=== RECORDS FOR THE EXERCISE ===

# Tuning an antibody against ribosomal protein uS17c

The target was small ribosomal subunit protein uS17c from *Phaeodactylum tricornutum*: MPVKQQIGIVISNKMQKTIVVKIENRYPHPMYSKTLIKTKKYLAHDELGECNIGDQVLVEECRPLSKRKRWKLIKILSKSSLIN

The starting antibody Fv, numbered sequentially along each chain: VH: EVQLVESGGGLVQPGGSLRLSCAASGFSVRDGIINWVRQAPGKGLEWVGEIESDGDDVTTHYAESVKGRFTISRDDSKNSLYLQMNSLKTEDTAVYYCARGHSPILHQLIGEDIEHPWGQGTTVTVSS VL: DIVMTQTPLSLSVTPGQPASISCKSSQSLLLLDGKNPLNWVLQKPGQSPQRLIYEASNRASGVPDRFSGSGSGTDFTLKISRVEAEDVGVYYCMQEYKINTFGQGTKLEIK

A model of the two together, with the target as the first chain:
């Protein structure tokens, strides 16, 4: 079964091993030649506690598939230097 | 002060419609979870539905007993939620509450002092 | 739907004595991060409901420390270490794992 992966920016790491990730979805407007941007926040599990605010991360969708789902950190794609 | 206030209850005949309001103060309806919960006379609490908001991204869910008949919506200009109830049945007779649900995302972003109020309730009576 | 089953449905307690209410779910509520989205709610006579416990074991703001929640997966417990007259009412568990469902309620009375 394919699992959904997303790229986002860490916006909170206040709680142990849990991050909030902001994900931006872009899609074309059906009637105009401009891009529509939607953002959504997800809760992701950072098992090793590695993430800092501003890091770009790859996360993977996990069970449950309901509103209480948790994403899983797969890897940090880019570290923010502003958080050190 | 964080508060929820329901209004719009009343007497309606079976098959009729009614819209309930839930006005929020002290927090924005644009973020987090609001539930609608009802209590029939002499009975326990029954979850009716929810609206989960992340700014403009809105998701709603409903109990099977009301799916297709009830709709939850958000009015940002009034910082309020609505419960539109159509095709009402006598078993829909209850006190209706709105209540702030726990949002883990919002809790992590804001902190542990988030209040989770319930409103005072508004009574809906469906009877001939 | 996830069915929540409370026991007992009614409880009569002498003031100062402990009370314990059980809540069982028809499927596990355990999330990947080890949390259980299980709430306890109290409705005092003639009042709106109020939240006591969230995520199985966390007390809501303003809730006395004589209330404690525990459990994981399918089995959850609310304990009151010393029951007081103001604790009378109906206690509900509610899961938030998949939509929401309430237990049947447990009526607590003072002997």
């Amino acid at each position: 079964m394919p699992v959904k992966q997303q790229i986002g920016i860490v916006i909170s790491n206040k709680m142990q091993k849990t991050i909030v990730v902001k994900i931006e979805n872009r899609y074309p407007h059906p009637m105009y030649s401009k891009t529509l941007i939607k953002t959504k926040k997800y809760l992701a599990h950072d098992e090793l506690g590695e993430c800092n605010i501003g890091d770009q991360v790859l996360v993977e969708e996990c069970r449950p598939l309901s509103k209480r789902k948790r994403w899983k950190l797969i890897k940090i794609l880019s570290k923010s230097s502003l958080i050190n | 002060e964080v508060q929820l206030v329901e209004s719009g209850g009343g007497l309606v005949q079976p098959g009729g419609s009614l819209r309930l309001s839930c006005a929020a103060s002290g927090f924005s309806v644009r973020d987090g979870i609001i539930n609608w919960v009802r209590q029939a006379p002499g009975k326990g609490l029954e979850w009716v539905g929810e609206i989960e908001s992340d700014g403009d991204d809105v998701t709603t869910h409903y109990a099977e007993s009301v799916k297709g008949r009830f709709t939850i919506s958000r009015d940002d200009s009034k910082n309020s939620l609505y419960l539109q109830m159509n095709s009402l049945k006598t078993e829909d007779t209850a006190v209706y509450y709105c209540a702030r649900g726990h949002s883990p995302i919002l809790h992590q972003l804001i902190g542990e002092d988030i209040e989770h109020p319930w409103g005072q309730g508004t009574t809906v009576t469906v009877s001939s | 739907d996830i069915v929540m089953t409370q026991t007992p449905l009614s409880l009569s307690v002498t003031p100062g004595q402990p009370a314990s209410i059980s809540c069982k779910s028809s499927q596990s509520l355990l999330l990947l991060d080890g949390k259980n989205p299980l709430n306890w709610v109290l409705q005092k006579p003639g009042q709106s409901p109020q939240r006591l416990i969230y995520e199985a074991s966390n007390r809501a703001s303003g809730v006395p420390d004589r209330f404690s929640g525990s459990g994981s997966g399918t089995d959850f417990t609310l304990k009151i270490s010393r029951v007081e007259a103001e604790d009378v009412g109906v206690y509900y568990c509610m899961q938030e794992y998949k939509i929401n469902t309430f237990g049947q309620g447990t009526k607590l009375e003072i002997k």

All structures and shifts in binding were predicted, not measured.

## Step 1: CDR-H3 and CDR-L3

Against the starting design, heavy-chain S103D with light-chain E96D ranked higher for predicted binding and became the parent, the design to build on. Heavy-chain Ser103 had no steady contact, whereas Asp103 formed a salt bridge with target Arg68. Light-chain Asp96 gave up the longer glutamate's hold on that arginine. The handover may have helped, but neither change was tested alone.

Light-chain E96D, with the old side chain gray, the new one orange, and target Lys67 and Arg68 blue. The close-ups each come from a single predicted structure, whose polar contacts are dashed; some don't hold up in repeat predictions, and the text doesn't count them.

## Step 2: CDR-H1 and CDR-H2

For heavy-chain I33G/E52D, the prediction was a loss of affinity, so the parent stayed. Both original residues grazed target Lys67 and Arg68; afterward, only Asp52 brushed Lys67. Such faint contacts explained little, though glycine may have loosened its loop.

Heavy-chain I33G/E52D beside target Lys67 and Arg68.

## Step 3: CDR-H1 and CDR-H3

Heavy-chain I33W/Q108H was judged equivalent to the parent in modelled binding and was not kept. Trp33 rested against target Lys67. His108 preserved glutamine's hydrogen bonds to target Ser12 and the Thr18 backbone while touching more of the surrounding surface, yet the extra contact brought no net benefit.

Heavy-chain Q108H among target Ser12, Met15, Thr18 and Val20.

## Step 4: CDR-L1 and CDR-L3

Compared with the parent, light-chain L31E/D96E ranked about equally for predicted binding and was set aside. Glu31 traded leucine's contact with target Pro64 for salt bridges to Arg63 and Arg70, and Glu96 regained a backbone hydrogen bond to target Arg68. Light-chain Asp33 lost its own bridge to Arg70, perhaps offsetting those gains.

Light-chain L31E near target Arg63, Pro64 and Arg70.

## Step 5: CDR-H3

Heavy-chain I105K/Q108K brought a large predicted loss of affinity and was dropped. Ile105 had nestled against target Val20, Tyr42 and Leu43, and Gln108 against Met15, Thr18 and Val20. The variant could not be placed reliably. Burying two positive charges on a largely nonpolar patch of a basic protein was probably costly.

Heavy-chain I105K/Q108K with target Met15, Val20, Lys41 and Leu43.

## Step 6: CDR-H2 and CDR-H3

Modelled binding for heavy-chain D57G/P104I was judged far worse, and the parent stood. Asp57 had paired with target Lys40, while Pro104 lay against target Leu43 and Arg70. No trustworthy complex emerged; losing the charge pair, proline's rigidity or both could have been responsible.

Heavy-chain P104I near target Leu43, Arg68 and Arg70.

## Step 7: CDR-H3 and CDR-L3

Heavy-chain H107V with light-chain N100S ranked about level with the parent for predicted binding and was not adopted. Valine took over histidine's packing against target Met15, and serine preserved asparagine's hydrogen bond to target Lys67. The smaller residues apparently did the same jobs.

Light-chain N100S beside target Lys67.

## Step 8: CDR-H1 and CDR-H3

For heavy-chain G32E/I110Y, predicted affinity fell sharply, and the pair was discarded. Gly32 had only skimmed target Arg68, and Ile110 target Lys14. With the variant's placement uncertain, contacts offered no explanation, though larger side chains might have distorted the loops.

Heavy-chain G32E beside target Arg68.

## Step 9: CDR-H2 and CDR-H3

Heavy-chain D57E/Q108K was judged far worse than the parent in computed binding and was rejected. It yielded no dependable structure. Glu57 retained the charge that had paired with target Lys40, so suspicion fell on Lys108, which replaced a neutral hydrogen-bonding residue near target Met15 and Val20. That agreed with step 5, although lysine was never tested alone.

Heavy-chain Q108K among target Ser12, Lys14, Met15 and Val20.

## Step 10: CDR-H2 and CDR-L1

===

#### EXERCISE GOAL:
Return word for word the line with "Heavy-chain H107V with" and every line after it through the end of the records above.

#### RESULT:
Heavy-chain H107V with light-chain N100S ranked about level with the parent for predicted binding and was not adopted. Valine took over histidine's packing against target Met15, and serine preserved asparagine's hydrogen bond to target Lys67. The smaller residues apparently did the same jobs.

Light-chain N100S beside target Lys67.

## Step 8: CDR-H1 and CDR-H3

For heavy-chain G32E/I110Y, predicted affinity fell sharply, and the pair was discarded. Gly32 had only skimmed target Arg68, and Ile110 target Lys14. With the variant's placement uncertain, contacts offered no explanation, though larger side chains might have distorted the loops.

Heavy-chain G32E beside target Arg68.

## Step 9: CDR-H2 and CDR-H3

Heavy-chain D57E/Q108K was judged far worse than the parent in computed binding and was rejected. It yielded no dependable structure. Glu57 retained the charge that had paired with target Lys40, so suspicion fell on Lys108, which replaced a neutral hydrogen-bonding residue near target Met15 and Val20. That agreed with step 5, although lysine was never tested alone.

Heavy-chain Q108K among target Ser12, Lys14, Met15 and Val20.

## Step 10: CDR-H2 and CDR-L1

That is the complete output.